U.K. Government Agrees to Target Dirty Money in its Tax Havens
(Bloomberg) -- U.K. lawmakers backed a change to legislation on Tuesday that would force the government to push offshore tax havens to boost transparency in a bid to tackle money laundering.
Facing defeat, Prime Minister Theresa May’s government said it wouldn’t vote against a cross-party amendment to the Sanctions and Anti-Money Laundering Bill, which aims to ensure the U.K.’s overseas territories -- including the British Virgin Islands and Cayman Islands -- publish open registers of company ownership by Dec. 31, 2020.
“Transparency is a powerful tool,” Labour lawmaker Margaret Hodge said in a debate before the vote. “This simple measure of requiring British overseas territories, our tax havens, to publish public registers of beneficial ownership will transform the landscape.”
Former Prime Minister David Cameron had pushed for open registers as part of a broader global crackdown on corruption and tax avoidance. The government has faced mounting pressure on the issue, especially after the British Virgin Islands was caught up in the scandal triggered by a leak of documents from Panamanian law firm Mossack Fonseca.
It has also been in the spotlight since the poisoning of former Russian double agent Sergei Skripal in southwest England in March, an attack the U.K. blamed on the Kremlin. May has pledged to crackdown on illicit Russian assets, with lawmakers calling on ministers to do more to tackle the web of offshore shell companies used to invest in the U.K.
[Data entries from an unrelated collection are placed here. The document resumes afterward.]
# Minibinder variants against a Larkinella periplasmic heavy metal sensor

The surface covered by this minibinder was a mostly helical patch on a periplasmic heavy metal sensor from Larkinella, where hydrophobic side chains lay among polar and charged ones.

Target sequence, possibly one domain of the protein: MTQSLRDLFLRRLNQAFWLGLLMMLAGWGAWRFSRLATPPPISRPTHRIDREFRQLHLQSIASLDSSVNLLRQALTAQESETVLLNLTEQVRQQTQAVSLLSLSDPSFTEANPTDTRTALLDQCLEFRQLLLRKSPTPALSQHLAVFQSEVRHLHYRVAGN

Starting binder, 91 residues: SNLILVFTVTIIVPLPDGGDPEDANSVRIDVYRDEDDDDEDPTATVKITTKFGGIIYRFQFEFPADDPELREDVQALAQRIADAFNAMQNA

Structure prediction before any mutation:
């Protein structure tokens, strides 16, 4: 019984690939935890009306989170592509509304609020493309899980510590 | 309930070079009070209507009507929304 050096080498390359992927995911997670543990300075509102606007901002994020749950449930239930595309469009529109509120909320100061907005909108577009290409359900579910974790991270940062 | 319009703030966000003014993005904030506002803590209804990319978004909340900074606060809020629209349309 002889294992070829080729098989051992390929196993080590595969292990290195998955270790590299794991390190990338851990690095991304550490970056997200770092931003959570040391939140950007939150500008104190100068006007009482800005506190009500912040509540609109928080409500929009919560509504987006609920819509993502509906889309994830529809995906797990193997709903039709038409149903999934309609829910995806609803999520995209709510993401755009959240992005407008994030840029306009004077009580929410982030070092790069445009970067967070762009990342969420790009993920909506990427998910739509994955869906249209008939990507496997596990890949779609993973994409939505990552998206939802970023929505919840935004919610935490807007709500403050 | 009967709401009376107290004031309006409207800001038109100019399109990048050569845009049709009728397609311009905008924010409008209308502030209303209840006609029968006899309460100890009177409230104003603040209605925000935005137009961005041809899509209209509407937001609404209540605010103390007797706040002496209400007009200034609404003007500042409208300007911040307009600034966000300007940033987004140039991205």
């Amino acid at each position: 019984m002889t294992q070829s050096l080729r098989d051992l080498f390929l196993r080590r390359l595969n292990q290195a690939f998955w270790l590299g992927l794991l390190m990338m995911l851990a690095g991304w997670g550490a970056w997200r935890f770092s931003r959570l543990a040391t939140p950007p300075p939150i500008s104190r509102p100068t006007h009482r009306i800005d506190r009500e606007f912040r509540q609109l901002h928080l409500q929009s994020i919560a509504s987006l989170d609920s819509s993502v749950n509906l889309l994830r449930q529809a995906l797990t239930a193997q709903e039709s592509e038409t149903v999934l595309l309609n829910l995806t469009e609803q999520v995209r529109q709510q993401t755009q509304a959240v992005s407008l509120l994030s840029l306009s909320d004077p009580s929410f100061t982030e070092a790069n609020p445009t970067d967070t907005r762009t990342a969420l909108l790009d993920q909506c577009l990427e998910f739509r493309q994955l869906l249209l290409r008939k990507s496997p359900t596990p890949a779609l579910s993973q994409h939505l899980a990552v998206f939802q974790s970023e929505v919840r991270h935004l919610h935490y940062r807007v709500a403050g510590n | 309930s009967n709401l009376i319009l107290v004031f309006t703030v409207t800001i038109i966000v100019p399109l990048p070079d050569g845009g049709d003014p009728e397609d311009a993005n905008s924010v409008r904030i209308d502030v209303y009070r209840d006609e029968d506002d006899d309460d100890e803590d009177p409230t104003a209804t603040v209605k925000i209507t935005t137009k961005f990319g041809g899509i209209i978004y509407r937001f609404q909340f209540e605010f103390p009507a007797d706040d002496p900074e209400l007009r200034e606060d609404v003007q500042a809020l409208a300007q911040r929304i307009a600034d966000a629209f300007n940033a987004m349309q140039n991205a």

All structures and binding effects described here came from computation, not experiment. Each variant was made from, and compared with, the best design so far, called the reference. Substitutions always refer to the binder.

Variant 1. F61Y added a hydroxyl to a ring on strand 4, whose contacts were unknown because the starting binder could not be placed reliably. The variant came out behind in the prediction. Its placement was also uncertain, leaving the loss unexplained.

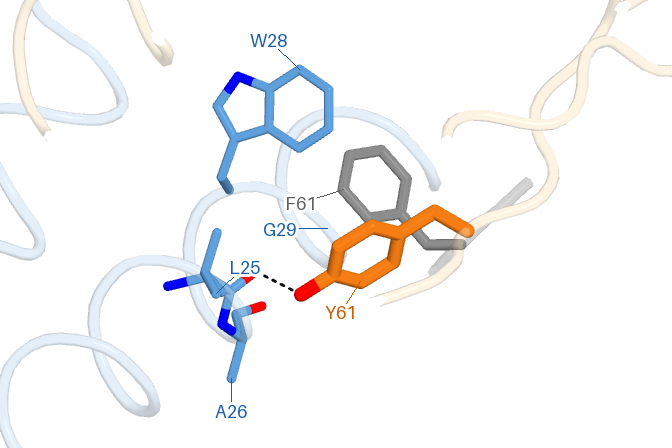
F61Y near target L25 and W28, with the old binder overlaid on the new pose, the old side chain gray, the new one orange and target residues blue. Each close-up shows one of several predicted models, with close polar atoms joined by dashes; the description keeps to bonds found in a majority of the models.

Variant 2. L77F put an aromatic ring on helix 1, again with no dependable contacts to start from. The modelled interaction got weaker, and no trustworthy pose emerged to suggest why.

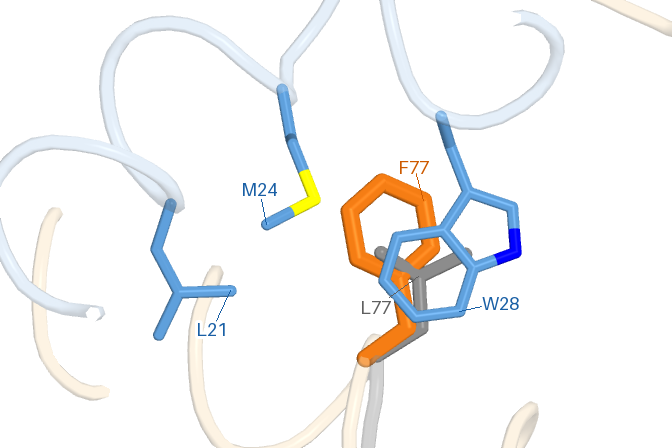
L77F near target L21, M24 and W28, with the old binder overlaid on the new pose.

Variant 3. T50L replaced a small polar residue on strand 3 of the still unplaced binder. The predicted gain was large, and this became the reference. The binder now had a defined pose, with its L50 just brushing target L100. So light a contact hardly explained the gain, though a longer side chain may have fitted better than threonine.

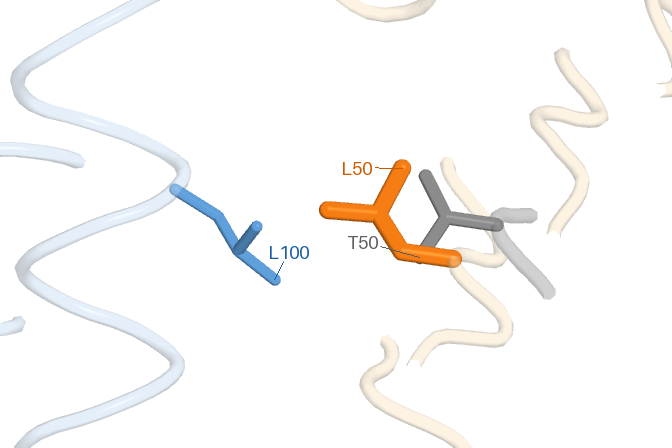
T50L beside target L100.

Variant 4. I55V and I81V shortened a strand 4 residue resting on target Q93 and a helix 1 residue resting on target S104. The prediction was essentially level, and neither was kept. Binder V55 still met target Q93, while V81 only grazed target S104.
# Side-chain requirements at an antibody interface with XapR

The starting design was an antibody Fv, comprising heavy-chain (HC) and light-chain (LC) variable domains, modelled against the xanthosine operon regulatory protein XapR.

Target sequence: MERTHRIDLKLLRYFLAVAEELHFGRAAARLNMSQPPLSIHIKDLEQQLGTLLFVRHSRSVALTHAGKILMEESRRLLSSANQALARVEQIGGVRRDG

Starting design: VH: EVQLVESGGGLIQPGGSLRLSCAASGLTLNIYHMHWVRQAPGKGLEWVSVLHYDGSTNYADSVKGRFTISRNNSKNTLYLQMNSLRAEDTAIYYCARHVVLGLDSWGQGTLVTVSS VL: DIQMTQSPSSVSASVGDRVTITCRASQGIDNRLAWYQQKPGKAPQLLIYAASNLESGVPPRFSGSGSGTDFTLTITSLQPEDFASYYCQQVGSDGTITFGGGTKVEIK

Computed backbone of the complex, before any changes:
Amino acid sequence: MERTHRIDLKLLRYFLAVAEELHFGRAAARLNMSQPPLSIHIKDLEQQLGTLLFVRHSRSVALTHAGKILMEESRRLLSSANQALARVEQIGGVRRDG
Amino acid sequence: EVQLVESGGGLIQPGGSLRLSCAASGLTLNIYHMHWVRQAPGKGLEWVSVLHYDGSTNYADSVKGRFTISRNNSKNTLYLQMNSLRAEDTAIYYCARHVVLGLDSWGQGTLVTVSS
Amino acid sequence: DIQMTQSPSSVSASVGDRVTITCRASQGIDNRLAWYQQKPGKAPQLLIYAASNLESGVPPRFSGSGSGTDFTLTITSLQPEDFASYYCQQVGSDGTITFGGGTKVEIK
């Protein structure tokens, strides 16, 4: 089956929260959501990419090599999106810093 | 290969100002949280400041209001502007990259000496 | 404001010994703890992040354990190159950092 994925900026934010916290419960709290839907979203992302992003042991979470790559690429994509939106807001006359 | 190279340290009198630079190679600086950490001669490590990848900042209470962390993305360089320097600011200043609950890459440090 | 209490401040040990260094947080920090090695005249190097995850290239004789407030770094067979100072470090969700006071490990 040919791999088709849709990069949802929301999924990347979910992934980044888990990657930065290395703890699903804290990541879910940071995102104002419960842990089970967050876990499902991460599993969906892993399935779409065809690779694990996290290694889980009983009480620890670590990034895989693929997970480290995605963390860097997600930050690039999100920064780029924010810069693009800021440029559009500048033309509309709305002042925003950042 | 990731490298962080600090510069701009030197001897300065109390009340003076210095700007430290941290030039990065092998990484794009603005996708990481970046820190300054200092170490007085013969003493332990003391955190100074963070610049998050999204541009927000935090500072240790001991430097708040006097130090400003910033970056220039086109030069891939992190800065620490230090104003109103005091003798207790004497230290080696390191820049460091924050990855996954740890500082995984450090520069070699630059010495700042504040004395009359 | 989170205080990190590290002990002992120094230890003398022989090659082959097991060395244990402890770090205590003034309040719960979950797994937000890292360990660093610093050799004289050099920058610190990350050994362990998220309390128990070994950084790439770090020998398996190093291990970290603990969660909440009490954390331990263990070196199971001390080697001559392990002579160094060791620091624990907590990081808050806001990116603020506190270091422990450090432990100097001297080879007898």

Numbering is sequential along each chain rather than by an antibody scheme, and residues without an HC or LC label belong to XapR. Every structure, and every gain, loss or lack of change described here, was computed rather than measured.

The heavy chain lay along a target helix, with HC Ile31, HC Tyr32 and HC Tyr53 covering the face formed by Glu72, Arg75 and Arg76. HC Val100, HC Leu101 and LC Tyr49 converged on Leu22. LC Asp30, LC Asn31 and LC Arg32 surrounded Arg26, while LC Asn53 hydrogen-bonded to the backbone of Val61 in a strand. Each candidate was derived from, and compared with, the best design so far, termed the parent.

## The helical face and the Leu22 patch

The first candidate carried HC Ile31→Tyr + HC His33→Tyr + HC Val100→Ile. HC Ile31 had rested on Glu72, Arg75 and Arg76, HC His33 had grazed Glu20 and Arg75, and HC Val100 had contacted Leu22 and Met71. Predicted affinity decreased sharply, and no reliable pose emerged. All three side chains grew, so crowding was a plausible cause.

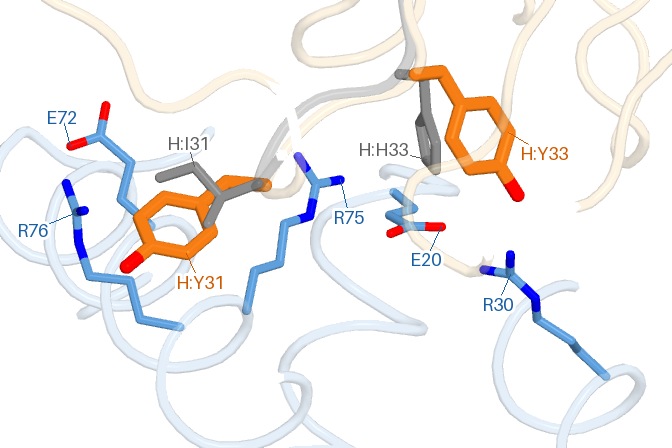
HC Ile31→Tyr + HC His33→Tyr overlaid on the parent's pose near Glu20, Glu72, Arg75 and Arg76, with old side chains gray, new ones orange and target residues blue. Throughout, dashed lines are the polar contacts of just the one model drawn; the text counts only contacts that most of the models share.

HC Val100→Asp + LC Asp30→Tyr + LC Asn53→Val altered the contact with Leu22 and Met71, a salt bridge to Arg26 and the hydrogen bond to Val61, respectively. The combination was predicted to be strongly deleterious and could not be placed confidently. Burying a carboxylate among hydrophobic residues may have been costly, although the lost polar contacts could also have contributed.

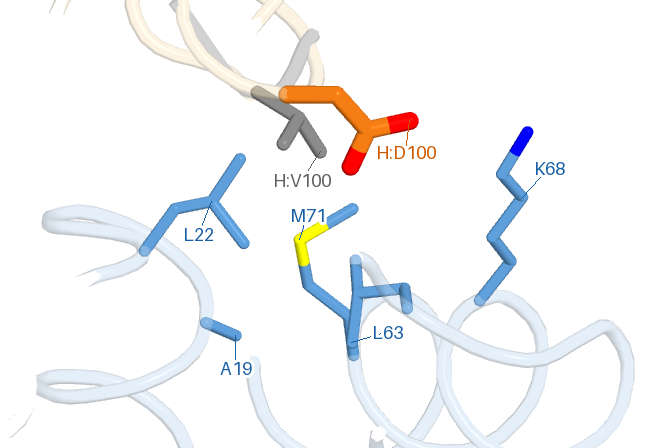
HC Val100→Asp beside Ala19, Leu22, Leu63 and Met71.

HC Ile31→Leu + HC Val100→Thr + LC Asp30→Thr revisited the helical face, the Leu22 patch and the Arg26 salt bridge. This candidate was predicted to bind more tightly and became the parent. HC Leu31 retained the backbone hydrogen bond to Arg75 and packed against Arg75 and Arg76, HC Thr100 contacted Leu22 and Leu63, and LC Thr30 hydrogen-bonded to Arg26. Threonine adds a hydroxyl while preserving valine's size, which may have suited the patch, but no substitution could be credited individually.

As much as 68 billion pounds ($93 billion) has flowed from Russia through British overseas territories, Hodge said. “These are all ways that dirty money finds its way into the legitimate system, and it infects all our economy and our culture,” she told the BBC.
Ahead of the vote, Labour economy spokesman John McDonnell called on Conservative lawmakers to support the amendment to show they are “serious about clamping down on tax avoidance and taking on the interests of the super rich.”
Foreign Office Minister Alan Duncan told the House of Commons that the government wouldn’t oppose the amendment, after its own proposed change intended to head off a vote wasn’t included for debate.
“We’ve listened to the strength of feeling in this house on this issue and accept that it is without a doubt the majority view,” he said. The government will offer the territories “the fullest possible” legal and logistical support to implement the measures.
However, May’s spokesman James Slack underscored the government’s reservations. “While we are committed to supporting the overseas territories in taking further action to tackle illicit finance, it is our view that legislating for them would be in breach of our longstanding constitutional arrangements and would disrespect their autonomy,” he said.
Lorna Smith, executive director of BVI Finance, told the BBC that accusations of corruption and money-laundering are “totally false,” and that the proposed amendment “smacked of colonialism” because it would infringe on the constitution of the British Virgin Islands.